*What is required*:
Reproduce, please, only the lines from the first line below to the line containing "This is the", inclusive.

[Records from a data collection]
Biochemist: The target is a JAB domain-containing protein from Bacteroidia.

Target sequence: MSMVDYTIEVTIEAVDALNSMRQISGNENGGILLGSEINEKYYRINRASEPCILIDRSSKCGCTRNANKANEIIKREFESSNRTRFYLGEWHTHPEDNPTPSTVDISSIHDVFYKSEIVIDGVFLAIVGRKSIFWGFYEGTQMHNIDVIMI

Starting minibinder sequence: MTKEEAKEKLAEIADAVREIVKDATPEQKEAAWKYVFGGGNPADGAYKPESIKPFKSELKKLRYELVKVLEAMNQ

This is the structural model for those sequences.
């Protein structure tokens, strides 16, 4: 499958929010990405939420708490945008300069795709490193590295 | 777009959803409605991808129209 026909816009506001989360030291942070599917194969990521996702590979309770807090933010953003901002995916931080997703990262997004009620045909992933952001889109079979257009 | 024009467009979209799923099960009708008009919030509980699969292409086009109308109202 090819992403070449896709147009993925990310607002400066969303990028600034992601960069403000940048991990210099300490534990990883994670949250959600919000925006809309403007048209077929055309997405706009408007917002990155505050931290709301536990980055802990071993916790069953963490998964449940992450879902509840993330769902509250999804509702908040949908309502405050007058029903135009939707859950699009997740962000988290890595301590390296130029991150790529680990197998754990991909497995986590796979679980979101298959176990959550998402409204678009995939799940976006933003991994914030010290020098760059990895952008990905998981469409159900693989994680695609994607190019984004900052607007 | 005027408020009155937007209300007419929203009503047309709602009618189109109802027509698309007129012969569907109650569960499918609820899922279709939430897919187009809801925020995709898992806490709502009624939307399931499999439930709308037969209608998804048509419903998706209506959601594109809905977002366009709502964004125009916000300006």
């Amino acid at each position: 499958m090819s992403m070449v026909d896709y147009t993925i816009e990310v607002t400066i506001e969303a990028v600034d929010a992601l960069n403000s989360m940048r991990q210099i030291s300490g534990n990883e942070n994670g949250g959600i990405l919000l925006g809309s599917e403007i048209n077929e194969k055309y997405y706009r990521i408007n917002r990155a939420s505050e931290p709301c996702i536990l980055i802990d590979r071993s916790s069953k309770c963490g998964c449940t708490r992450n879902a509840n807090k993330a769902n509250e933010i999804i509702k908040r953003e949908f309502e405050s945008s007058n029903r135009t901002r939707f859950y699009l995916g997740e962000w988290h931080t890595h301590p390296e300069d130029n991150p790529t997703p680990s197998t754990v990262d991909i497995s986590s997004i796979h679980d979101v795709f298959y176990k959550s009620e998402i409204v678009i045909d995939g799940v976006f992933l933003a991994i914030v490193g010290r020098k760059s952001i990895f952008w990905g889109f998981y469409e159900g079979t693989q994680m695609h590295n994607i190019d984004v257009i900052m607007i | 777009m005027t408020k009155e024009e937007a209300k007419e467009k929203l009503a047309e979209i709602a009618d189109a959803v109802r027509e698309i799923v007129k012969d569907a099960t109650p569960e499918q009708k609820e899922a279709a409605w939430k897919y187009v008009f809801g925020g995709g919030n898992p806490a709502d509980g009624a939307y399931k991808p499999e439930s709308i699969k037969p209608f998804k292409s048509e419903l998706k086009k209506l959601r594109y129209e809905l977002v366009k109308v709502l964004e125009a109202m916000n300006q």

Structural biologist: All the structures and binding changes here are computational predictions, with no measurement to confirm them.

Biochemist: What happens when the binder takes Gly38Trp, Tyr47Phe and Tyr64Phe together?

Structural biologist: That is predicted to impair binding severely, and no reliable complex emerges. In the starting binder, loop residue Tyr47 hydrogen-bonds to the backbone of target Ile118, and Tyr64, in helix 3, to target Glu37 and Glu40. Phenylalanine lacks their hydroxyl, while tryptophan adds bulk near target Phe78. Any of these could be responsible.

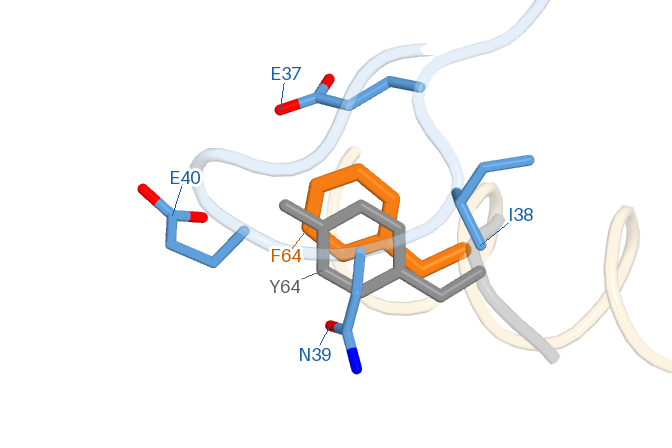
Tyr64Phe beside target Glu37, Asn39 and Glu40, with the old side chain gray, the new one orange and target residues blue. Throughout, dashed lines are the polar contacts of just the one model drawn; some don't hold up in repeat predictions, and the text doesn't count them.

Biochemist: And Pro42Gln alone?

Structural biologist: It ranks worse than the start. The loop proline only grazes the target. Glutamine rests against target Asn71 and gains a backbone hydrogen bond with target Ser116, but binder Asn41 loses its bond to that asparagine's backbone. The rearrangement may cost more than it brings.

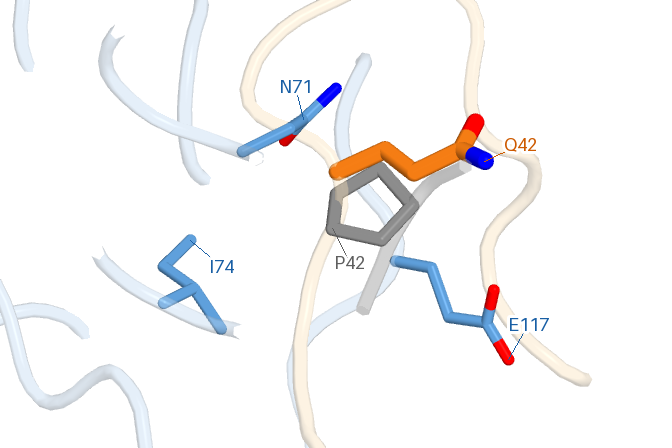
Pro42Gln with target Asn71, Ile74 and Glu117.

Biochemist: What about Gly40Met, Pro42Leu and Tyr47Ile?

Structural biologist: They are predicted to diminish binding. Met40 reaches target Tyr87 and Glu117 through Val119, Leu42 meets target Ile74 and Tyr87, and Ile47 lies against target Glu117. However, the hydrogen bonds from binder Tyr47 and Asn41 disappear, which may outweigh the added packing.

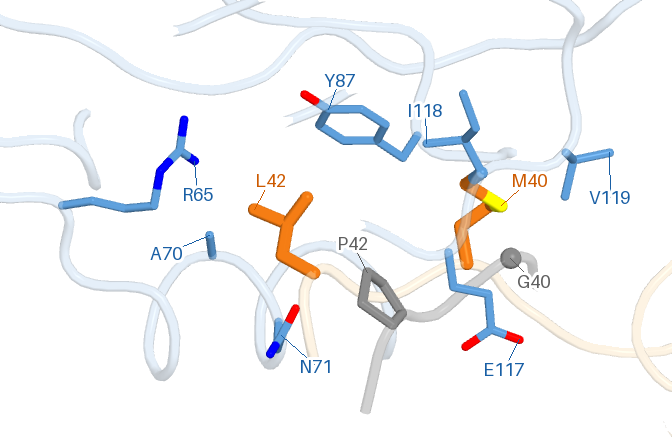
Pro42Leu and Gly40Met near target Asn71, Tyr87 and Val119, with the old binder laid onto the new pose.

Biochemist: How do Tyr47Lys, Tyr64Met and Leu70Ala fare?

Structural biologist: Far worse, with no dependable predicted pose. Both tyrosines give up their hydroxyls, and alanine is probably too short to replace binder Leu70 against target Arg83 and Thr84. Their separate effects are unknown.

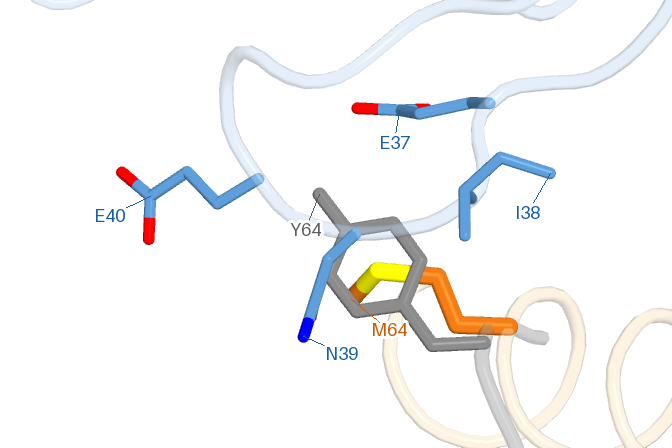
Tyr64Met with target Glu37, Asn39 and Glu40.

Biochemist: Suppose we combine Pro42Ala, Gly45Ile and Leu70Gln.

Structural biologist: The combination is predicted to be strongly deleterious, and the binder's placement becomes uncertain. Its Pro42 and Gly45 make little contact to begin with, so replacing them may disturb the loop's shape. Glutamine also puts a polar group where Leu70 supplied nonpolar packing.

*Exercise response*:
Biochemist: The target is a JAB domain-containing protein from Bacteroidia.

Target sequence: MSMVDYTIEVTIEAVDALNSMRQISGNENGGILLGSEINEKYYRINRASEPCILIDRSSKCGCTRNANKANEIIKREFESSNRTRFYLGEWHTHPEDNPTPSTVDISSIHDVFYKSEIVIDGVFLAIVGRKSIFWGFYEGTQMHNIDVIMI

Starting minibinder sequence: MTKEEAKEKLAEIADAVREIVKDATPEQKEAAWKYVFGGGNPADGAYKPESIKPFKSELKKLRYELVKVLEAMNQ

This is the structural model for those sequences.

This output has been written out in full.